Today marks 25 years since my last drink.
There was a time when 25 hours without a drink was pretty much impossible for me. Now it has been 25 years.
On past anniversaries I have recounted the bad times and how lucky I was to come through them. This year, for the silver anniversary, I want to celebrate. I want to think of the good things that have happened in my life that may not have if I had not quit drinking that night two score and five years ago.
To start, I have a life partner with whom I am deeply in love. We have been together now for almost 23 years and will be together that many more if we live that long and that many afterlifes or whatever comes next.
I have a job where I am respected that I have held for more than seven years.

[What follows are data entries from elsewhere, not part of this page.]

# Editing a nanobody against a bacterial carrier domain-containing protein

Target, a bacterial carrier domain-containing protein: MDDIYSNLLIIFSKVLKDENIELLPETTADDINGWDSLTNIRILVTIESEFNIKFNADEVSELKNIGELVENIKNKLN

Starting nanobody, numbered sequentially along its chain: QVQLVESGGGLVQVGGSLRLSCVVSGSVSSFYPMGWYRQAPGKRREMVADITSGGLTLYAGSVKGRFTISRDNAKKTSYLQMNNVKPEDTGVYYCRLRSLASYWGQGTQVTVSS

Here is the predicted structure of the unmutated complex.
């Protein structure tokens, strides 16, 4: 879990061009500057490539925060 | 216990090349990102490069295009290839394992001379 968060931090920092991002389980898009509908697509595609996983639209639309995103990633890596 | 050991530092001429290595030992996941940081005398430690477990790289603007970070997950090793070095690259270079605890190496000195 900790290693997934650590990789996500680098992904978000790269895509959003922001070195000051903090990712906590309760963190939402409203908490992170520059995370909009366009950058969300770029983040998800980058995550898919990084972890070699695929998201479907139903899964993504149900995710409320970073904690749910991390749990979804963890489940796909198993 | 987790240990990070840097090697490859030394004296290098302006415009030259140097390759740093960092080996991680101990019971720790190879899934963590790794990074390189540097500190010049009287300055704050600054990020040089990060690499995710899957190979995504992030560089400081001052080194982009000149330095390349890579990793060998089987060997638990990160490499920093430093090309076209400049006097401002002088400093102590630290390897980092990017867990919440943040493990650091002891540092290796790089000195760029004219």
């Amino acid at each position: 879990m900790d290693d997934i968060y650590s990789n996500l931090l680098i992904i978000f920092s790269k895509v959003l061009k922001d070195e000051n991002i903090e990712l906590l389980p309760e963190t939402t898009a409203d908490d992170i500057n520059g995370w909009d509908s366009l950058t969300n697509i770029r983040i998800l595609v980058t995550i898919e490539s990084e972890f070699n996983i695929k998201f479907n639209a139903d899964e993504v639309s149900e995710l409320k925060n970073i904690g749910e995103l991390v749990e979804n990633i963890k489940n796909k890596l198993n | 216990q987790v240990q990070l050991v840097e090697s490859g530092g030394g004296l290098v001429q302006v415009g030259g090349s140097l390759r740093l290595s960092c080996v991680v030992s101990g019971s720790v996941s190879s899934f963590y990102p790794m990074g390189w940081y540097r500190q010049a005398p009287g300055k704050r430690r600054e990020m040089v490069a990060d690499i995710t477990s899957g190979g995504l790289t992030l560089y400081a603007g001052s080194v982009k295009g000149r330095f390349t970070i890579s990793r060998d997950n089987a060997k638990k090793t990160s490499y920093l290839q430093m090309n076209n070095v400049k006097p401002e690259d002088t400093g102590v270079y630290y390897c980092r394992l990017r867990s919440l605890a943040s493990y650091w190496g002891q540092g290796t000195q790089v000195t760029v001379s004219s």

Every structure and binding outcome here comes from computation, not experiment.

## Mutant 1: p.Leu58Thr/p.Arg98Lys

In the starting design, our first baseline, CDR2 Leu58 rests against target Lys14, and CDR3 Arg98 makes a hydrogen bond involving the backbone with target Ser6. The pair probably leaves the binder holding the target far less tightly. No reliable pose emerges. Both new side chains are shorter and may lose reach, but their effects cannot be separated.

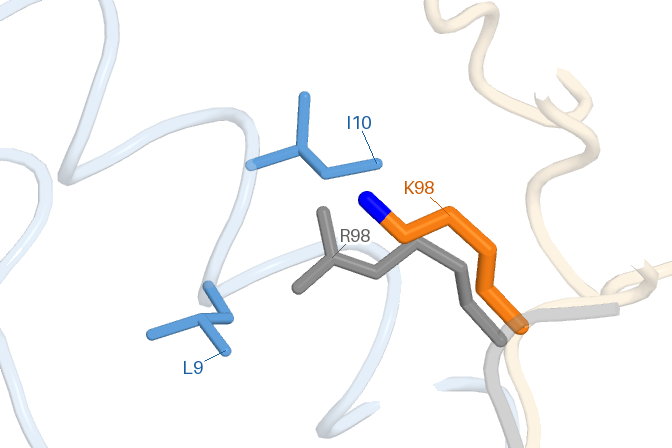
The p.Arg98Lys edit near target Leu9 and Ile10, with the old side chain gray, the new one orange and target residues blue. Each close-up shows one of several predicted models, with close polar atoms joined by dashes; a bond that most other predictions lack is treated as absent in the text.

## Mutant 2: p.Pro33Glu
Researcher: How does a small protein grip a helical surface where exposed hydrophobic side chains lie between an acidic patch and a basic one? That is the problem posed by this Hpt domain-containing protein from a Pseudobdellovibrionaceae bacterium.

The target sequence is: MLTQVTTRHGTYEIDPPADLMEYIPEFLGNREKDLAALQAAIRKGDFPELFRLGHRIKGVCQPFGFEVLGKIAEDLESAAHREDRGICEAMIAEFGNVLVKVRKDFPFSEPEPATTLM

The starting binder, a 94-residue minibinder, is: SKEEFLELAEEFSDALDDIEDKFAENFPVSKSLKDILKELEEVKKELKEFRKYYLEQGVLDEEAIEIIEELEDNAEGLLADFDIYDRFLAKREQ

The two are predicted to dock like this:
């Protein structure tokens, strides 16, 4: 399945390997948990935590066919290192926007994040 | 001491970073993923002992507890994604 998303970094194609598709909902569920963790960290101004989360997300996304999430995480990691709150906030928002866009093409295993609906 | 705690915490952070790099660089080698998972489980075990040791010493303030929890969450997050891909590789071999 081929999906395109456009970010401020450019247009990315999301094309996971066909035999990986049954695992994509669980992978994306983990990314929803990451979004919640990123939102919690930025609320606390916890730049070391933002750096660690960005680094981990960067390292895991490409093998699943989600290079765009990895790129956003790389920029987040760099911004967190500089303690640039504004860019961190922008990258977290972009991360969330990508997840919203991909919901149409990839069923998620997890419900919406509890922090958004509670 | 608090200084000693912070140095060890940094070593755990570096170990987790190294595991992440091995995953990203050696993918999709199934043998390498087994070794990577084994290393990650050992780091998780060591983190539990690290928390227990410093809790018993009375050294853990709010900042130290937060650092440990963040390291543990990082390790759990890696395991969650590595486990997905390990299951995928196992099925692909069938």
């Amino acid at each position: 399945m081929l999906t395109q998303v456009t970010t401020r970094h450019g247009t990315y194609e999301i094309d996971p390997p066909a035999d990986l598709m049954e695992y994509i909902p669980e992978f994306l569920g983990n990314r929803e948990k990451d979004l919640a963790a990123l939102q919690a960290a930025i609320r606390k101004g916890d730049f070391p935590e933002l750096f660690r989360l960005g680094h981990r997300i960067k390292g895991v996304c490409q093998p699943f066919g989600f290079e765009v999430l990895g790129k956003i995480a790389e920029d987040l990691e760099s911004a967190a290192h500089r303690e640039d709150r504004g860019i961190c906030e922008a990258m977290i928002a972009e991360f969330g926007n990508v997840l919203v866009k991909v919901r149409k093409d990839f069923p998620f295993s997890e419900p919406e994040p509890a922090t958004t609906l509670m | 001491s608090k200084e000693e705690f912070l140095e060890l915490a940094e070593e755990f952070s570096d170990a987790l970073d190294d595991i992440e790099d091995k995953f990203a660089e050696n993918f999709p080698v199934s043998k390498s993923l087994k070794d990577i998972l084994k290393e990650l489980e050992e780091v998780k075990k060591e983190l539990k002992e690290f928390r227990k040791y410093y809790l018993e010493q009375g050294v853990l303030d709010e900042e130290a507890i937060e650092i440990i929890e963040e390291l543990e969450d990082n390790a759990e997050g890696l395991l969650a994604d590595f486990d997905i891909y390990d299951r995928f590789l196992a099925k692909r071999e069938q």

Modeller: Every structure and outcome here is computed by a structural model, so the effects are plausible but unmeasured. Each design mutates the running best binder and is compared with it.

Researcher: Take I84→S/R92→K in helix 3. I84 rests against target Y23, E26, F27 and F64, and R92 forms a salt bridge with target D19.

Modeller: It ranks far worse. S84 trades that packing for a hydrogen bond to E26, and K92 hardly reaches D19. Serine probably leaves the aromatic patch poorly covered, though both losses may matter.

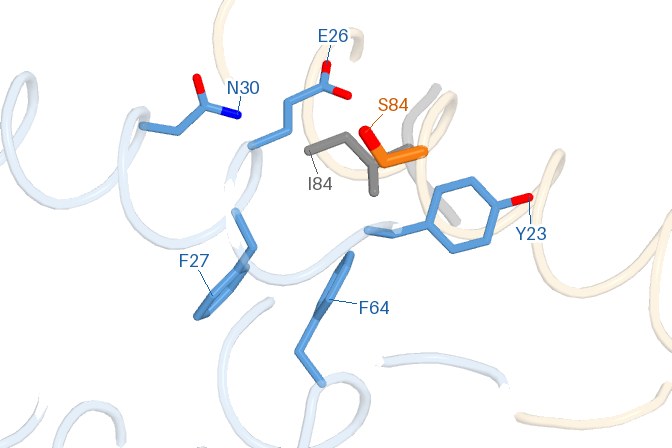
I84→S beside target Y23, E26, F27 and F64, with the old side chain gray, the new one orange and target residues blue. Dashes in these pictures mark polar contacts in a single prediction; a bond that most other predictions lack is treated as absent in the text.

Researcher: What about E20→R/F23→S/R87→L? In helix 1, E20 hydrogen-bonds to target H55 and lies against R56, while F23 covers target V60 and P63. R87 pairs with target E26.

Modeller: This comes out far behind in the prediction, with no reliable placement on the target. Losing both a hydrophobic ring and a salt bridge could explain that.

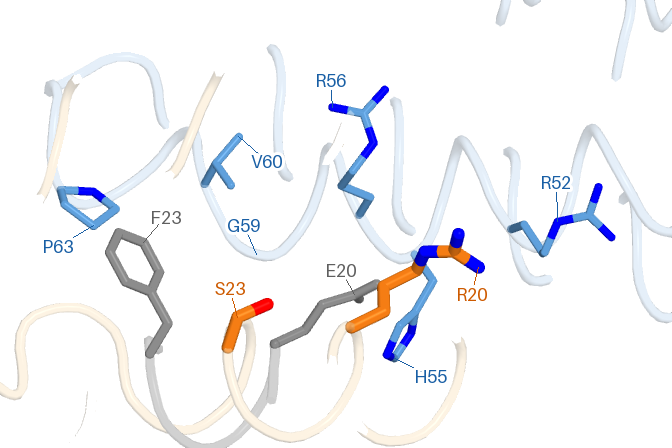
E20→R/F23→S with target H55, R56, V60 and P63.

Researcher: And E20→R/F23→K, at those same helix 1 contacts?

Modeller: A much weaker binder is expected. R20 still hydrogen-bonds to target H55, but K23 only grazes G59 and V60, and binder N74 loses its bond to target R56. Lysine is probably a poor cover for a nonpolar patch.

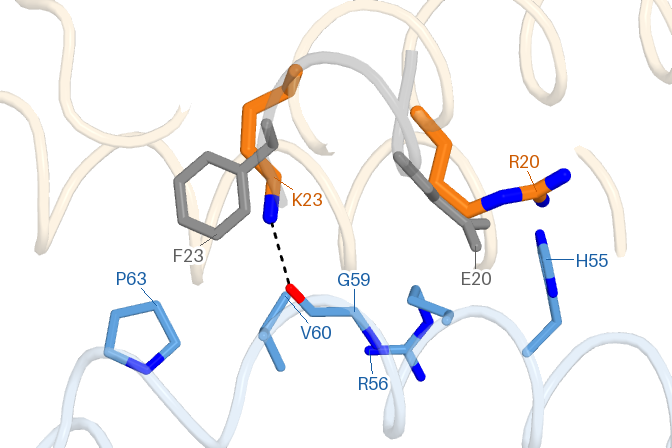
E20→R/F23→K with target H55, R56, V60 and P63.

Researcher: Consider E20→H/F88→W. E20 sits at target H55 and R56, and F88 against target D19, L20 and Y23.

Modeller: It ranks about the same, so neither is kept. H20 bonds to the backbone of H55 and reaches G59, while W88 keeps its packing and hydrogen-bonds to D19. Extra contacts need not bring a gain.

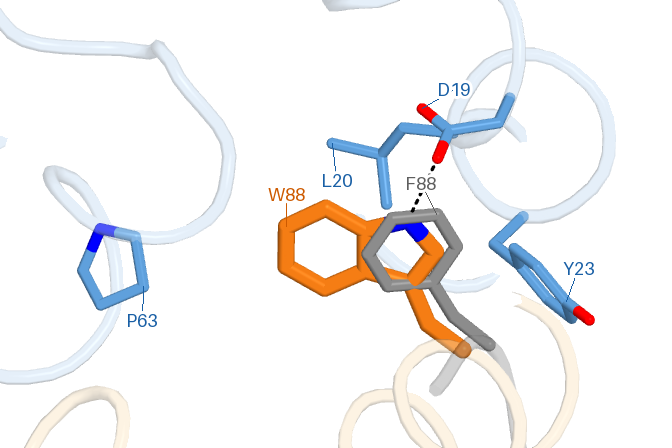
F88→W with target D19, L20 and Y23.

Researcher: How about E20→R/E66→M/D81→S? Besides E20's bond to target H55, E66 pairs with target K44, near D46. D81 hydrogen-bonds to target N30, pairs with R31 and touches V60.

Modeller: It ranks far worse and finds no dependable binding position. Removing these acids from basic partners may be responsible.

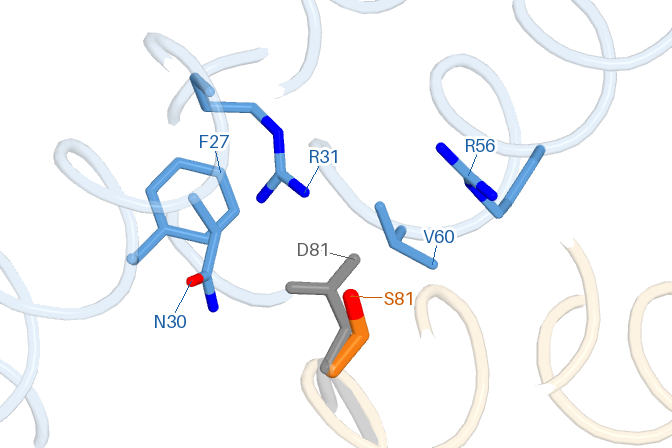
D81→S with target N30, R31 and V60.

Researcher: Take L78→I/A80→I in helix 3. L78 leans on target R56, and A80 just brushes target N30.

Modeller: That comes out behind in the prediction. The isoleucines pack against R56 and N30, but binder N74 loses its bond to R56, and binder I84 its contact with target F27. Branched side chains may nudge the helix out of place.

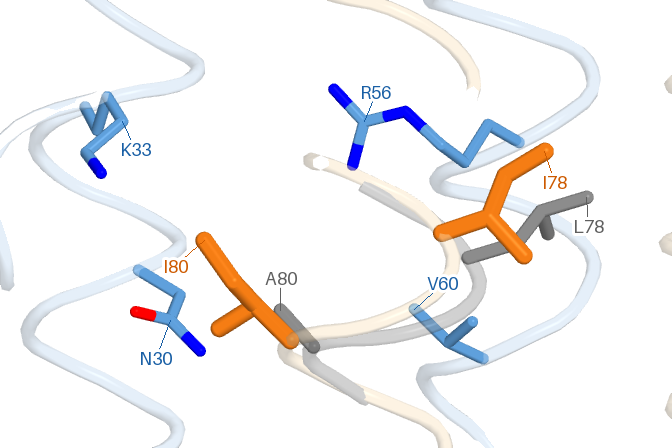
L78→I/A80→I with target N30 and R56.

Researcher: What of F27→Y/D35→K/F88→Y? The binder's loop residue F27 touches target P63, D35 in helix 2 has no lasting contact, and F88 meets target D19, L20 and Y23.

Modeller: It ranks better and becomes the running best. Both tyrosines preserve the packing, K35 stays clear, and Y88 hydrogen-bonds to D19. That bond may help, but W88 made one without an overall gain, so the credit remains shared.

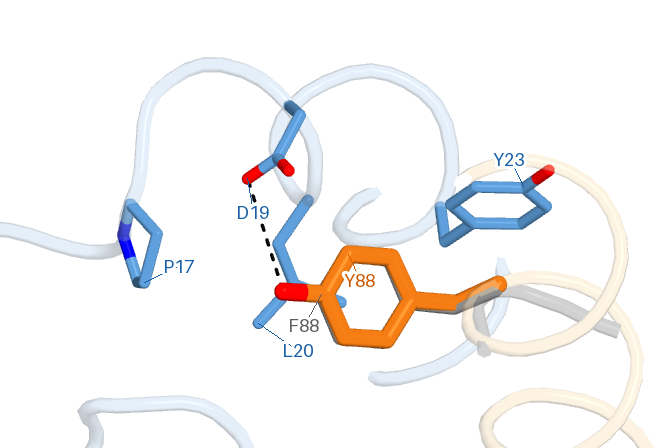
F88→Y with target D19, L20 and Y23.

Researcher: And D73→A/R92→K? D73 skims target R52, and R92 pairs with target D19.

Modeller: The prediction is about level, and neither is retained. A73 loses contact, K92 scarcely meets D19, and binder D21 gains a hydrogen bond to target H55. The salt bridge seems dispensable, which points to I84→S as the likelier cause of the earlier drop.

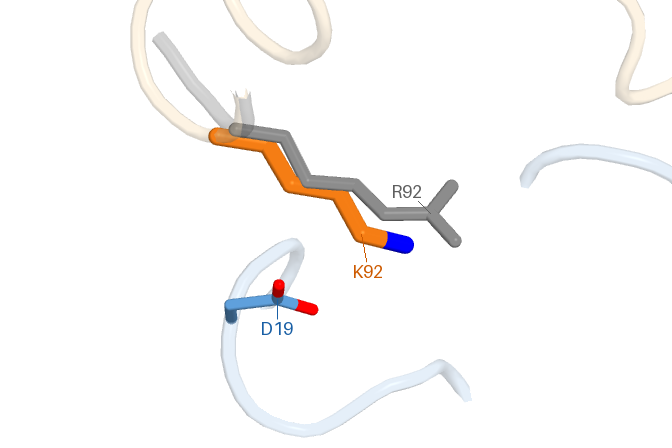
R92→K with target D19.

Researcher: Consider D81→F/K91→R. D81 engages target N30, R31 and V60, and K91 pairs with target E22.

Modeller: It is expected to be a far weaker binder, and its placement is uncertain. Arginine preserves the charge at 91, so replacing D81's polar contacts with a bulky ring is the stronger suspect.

I have created organizations that are thriving to this day and that have helped countless other people to live more authentic and rewarding lives.
I have had dozens of articles and poems published and also fulfilled a lifelong dream of writing a book (with more to come).
I have written 23 full-length plays, as well as one-acts and monologues.
I have won several awards for various things.
I have helped others find sobriety and/or move away from lives filled with drinking and drugs. Not that I want prohibition; I’m talking about people who were like me and were killing themselves with it.
I have squarely faced childhood horrors and have become an outspoken advocate to make sure the things that happened to me don’t happen to others.
I have learned to love myself and more deeply love others.
I have lived longer by many years than I certainly would have if my behavior hadn’t changed.
Twenty-five years ago I started a journey that led to all these things and more simply by recognizing that alcohol was destroying my life and possibly–probably–killing me. I stopped one night, not knowing for sure whether I could actually do it for good, but knowing that I had to try.
25 years later I would say that it’s clear that I could actually do it.
Today, on this silver anniversary of my sobriety, I am proud of this accomplishment and all that I’ve done in the intervening years. I look forward to the next twenty-five.